The decision came shortly after O'Connor and Kravchuk appeared on ABC’s “Good Morning America.” On the morning show, O'Connor apologized. Kravchuk did not accept it.

According to a police report filed on Feb. 11, Kravchuk said he was grabbed and elbowed in the face by O'Connor, a move that allegedly resulted in a bloody nose and a bruised lip. The office’s Private Criminal Complaints Unit reviewed the matter, and determined the event does not constitute a prosecutable criminal offense.

On GMA, Kravchuk said O'Connor apologized in a private meeting after the practice, saying he’d crossed the line. Kravchuk said he reported it to athletic director Sandra Michael, and was told it would be dealt with. He returned to practice. But then, after no apparent action was taken, he talked to Michael again, and she refused to divulge what action was taken.

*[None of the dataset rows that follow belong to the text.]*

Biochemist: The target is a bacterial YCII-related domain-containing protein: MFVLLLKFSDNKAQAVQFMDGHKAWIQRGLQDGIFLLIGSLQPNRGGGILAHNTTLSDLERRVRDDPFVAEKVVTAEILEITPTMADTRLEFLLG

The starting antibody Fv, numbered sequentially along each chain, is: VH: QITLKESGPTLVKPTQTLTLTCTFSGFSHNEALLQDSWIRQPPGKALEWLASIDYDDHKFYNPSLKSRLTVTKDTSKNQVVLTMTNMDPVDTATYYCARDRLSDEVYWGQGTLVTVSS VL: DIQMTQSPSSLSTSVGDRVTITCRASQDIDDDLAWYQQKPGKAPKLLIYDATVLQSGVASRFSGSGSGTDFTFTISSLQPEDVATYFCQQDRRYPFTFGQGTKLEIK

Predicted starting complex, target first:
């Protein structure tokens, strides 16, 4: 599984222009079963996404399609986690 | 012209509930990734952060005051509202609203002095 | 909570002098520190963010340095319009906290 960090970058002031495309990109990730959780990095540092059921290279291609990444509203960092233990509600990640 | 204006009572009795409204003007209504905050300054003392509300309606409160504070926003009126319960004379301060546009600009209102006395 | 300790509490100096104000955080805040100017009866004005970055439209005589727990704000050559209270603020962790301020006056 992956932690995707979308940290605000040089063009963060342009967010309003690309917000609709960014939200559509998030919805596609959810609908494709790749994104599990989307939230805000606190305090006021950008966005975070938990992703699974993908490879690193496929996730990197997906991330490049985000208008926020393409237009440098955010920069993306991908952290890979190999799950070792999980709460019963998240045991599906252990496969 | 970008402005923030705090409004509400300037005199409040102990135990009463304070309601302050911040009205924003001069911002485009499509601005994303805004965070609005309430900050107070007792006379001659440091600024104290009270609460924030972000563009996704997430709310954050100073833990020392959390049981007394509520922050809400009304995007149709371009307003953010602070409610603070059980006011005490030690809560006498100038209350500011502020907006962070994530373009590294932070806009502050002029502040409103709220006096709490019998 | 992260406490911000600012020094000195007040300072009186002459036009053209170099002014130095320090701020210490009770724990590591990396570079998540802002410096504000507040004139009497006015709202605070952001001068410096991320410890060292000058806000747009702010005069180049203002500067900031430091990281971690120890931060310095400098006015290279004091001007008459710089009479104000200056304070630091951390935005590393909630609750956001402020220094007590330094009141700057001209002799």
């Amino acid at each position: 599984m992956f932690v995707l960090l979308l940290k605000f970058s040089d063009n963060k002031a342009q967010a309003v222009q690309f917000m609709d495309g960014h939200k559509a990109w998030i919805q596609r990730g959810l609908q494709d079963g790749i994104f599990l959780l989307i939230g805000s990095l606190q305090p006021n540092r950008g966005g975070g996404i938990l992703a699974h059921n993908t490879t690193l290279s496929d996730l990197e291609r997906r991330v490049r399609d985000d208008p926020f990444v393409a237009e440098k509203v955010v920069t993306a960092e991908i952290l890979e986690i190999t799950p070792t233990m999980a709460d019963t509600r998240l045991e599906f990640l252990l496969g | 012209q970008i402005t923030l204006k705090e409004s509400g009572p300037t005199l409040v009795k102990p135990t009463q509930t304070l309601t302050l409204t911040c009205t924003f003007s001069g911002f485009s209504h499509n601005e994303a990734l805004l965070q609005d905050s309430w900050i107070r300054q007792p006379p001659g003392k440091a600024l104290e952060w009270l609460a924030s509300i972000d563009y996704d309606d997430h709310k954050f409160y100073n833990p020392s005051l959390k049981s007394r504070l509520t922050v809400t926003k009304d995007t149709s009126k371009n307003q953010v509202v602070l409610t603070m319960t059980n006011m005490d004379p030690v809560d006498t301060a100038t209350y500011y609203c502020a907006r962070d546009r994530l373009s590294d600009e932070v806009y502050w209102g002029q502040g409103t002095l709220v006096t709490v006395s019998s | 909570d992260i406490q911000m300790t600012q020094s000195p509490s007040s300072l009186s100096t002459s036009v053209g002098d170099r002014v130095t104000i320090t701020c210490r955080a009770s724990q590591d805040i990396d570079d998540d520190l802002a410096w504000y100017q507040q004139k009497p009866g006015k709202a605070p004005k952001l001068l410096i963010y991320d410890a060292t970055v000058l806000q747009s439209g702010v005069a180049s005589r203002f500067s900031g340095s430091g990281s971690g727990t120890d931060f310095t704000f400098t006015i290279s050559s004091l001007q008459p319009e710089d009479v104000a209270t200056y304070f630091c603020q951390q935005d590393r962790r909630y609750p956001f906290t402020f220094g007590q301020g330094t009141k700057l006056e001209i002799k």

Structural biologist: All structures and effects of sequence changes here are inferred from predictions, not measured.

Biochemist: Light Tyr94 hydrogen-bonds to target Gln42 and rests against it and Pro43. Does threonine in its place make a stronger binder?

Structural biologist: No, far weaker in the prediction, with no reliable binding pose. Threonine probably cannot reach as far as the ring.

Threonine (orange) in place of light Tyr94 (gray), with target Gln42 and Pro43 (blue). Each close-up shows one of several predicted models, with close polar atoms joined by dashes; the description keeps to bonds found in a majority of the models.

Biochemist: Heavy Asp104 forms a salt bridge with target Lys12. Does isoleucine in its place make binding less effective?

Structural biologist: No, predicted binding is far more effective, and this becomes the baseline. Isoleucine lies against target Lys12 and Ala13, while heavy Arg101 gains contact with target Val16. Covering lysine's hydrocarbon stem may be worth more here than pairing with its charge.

O'Connor, on the show, repeatedly called the encounter an accident, saying he also “nudged” Kravchuk with his foot to keep the drill going.

O'Connor said he met with Michael, and they went through the tape together about what was appropriate and what wasn’t.

“I just feel that I was coach and I was trying to get my team more competitive and in doing so, I made a mistake,” he said. “I would take those 30 seconds back if I could.”

Kravchuk wasn’t particularly clear with what he wants the school to do.

“I just want some action taken,” he said. “I felt the university owed it to me to take some sort of action and when they didn’t, I took it to the police.”

The coach and player then addressed each other.

O’Connor told Kravchuk, “I was just trying to make us a better team. … I’m really sorry that it happened. If I could take it back, I certainly would.”

Kravchuk responded, “It’s kind of hard to accept your apology just because you claim it’s justified and you weren’t crossing the line.”

Kravchuk said he attended the school to play basketball and now he couldn’t, because of his wrist injury. He also said he couldn’t play for O'Connor.

“As your player I’m supposed to be able to respect you,” he said, “and I don’t feel I can do that anymore.”